The rest of the evening was prelude to a coronation.

"He hit us on a bad night," Calipari said of his good friend, Drexel Coach James "Bruiser" Flint. "That's as good as we've played."

Drexel played only one only other ranked team, Villanova. When asked to compare the Cats to 'Nova, Flint said, "I don't think it's close."

Fittingly, Cousins and Patterson led UK with 18 points. It was fitting because UK most dominated around the basket. Cousins' 13 rebounds (second most of the season) led UK's 45-22 edge on the boards.

John Wall added 16 points and seven assists.

Drexel (6-6) got 11 points from Samme Givens.

The game began with Kentucky establishing Cousins as a low-post force.

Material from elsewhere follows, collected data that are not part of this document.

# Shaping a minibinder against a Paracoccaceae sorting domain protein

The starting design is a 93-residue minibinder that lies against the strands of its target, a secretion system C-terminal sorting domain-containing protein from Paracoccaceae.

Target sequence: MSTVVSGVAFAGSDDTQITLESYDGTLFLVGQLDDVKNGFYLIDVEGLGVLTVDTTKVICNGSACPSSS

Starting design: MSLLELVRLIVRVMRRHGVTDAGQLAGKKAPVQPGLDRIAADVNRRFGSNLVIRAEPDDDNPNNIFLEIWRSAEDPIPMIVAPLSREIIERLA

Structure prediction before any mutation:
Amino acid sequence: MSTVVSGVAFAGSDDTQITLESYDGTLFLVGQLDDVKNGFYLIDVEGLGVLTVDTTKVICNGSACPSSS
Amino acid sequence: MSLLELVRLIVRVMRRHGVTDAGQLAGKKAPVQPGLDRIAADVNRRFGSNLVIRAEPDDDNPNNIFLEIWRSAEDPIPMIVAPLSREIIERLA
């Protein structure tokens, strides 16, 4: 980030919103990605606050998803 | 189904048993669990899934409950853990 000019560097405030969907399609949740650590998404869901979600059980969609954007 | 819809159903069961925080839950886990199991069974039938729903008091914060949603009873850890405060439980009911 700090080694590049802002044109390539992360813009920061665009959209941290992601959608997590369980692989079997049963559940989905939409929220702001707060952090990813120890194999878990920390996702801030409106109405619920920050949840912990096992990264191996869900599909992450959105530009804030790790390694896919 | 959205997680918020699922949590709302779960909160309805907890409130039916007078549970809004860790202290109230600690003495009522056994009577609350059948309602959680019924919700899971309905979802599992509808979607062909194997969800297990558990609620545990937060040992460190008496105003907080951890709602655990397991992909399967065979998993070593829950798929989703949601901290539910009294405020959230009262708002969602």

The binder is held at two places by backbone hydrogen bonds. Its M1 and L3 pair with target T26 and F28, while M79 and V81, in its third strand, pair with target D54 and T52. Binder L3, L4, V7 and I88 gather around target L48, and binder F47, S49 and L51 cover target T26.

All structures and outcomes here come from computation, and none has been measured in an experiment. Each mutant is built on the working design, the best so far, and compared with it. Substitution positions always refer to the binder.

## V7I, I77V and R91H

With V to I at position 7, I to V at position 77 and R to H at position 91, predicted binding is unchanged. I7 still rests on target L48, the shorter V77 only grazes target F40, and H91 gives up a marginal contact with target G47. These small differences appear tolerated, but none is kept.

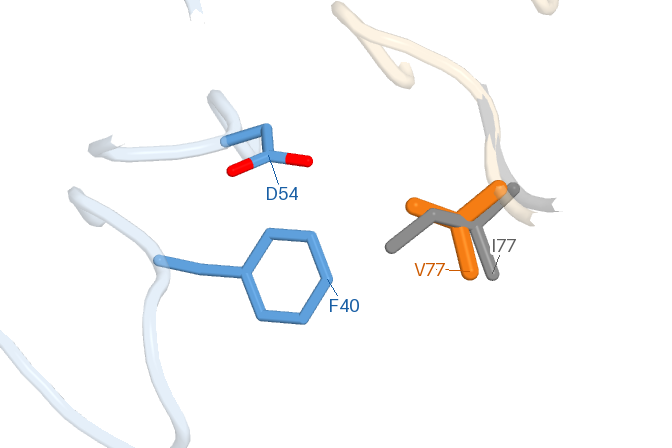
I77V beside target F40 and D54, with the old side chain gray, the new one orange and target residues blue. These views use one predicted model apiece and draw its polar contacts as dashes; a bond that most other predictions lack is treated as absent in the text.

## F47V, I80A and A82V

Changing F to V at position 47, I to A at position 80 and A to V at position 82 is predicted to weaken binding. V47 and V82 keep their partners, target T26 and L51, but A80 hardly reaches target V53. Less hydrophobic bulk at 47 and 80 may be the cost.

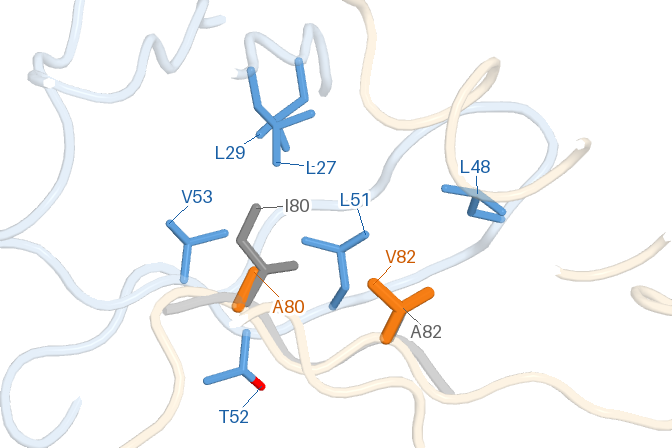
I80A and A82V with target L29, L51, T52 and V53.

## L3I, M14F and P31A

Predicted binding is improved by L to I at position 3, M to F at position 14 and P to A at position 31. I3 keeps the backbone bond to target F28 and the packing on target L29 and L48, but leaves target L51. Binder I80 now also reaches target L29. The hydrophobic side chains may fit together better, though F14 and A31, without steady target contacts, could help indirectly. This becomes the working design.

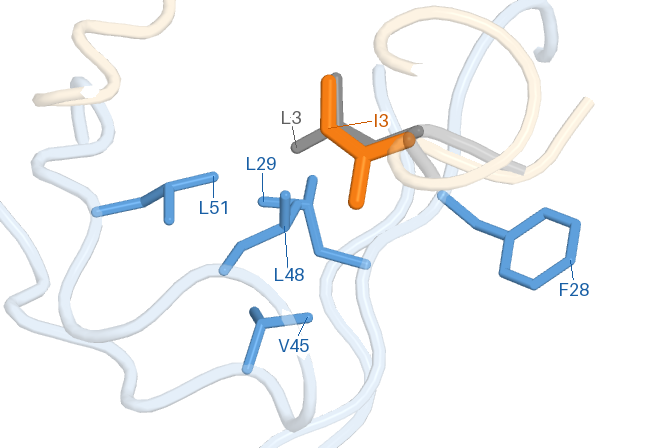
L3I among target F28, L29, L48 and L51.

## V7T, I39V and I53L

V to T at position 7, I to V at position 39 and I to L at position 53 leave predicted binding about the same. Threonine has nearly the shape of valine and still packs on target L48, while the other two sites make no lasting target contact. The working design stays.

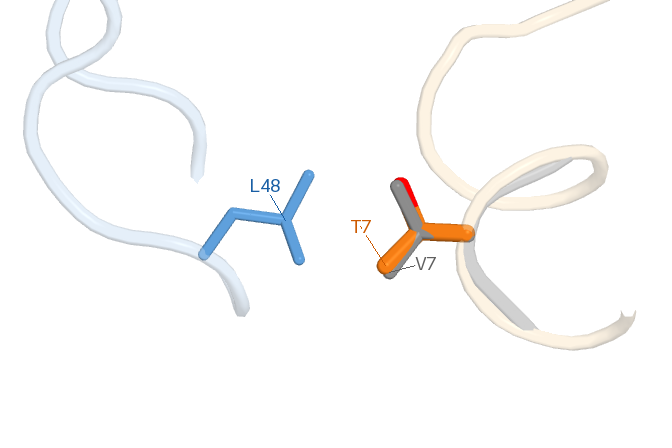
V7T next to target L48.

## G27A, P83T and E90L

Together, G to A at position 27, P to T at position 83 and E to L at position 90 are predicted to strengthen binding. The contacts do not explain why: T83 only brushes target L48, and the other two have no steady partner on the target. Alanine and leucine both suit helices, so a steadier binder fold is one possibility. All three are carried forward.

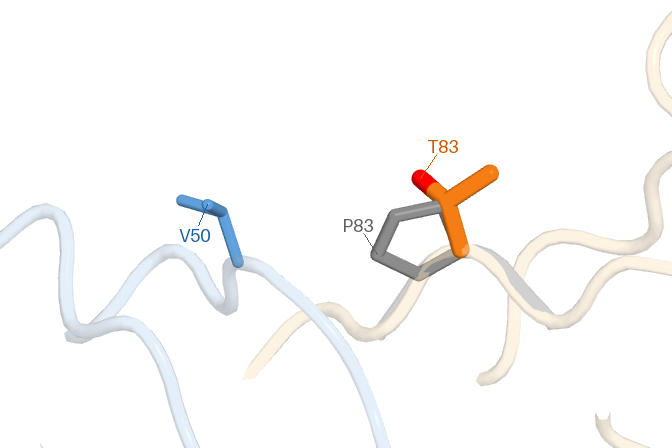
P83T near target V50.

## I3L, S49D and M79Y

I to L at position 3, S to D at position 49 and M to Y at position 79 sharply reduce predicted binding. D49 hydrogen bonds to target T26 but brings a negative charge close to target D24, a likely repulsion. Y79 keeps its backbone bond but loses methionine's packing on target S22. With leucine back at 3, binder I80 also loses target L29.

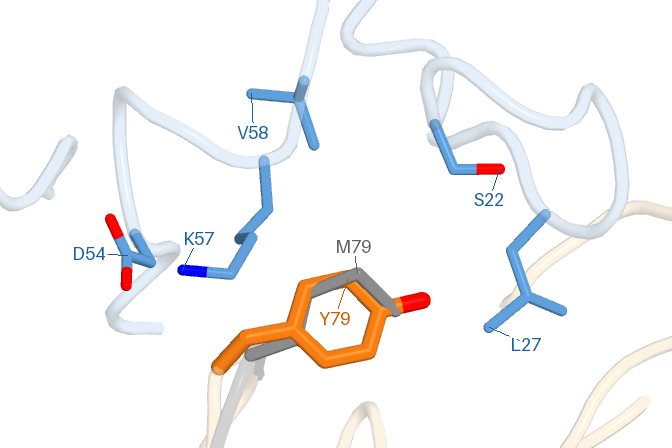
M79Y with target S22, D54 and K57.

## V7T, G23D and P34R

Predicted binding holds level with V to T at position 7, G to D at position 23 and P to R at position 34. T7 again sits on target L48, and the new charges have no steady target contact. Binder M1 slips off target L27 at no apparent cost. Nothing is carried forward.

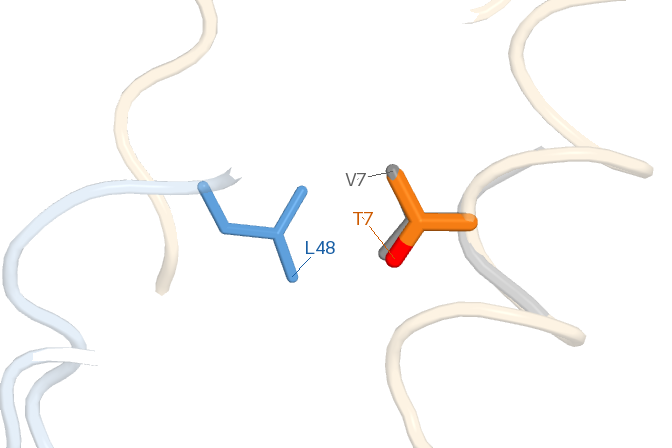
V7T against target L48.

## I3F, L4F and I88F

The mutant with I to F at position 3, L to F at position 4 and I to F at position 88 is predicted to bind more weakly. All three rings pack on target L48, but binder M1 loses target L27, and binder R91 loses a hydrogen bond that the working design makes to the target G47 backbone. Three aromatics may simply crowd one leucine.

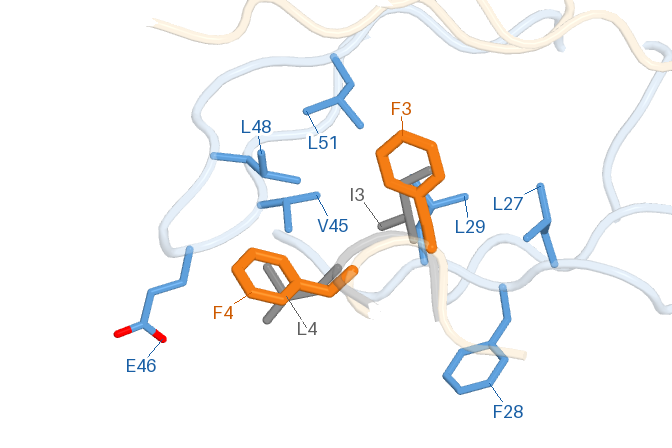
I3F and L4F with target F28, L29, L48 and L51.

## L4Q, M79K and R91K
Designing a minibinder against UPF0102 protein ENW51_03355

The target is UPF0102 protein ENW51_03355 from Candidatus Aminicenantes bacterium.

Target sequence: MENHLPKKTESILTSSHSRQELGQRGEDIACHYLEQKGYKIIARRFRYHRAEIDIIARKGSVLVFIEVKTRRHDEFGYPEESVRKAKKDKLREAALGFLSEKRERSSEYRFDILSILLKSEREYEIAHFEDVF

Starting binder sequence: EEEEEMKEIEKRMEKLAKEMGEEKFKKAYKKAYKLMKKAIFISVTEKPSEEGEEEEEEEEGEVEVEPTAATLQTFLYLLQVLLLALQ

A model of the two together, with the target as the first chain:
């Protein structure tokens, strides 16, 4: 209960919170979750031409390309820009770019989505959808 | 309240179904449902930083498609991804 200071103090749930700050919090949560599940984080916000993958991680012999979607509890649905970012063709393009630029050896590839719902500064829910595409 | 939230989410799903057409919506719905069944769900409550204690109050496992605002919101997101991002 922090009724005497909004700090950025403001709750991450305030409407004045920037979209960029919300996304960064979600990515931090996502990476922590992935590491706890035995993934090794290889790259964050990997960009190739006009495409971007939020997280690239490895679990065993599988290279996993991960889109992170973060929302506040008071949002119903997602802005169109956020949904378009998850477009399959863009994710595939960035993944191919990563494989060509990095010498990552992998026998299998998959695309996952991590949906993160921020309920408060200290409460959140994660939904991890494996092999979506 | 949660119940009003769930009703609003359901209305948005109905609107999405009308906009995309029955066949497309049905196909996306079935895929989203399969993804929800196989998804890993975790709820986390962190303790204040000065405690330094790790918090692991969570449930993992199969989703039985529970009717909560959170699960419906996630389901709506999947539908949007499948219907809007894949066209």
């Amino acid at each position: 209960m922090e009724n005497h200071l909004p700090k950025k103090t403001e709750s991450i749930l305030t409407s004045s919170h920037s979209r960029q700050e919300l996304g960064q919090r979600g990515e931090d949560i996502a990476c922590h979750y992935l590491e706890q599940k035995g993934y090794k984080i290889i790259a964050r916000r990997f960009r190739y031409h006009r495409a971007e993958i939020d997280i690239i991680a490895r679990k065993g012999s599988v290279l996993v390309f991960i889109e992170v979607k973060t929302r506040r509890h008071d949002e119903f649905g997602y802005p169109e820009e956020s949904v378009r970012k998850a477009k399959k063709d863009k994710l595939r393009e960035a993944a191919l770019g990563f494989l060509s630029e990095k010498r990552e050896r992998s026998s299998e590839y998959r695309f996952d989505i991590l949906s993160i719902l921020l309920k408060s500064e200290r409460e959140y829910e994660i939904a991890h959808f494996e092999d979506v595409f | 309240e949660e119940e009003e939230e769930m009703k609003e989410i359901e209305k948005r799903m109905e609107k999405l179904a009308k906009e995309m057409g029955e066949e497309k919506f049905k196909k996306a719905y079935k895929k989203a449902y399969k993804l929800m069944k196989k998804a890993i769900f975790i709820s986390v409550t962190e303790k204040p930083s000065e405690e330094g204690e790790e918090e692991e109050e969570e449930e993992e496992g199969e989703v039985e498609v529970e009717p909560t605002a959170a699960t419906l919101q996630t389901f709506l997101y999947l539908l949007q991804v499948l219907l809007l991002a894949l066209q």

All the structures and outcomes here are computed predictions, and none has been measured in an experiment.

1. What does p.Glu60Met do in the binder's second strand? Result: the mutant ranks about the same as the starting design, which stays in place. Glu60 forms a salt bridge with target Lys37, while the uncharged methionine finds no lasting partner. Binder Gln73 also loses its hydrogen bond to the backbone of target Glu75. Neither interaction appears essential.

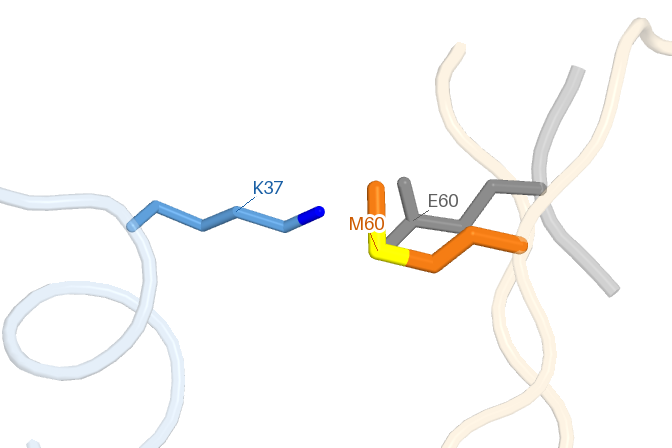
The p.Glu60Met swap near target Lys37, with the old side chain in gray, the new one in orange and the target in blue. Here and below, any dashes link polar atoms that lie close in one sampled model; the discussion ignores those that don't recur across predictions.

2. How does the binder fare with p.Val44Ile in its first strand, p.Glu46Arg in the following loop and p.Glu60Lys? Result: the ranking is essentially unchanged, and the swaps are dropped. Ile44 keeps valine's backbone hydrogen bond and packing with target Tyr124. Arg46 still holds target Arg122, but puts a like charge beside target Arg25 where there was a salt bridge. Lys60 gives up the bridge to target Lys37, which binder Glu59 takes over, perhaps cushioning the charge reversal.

He scored eight of UK's first 10 points. Six of his 14 first-half points came on put-backs or free throws that followed attempted put-backs. Often he looked like Moses Malone: shooting, rebounding his own miss and repeating the exercise until he scored.

Patterson, who got criticized for a "soft" 21 points and nine rebounds against Austin Peay on Saturday, dunked with authority for his two baskets en route to a 11-point half.

With Kentucky in full control, the Cats turned to three-point shooting. UK made nine of 13 from beyond the arc. Those shots included DeAndre Liggins equalling a career-high of two with bombs from the left and right corners.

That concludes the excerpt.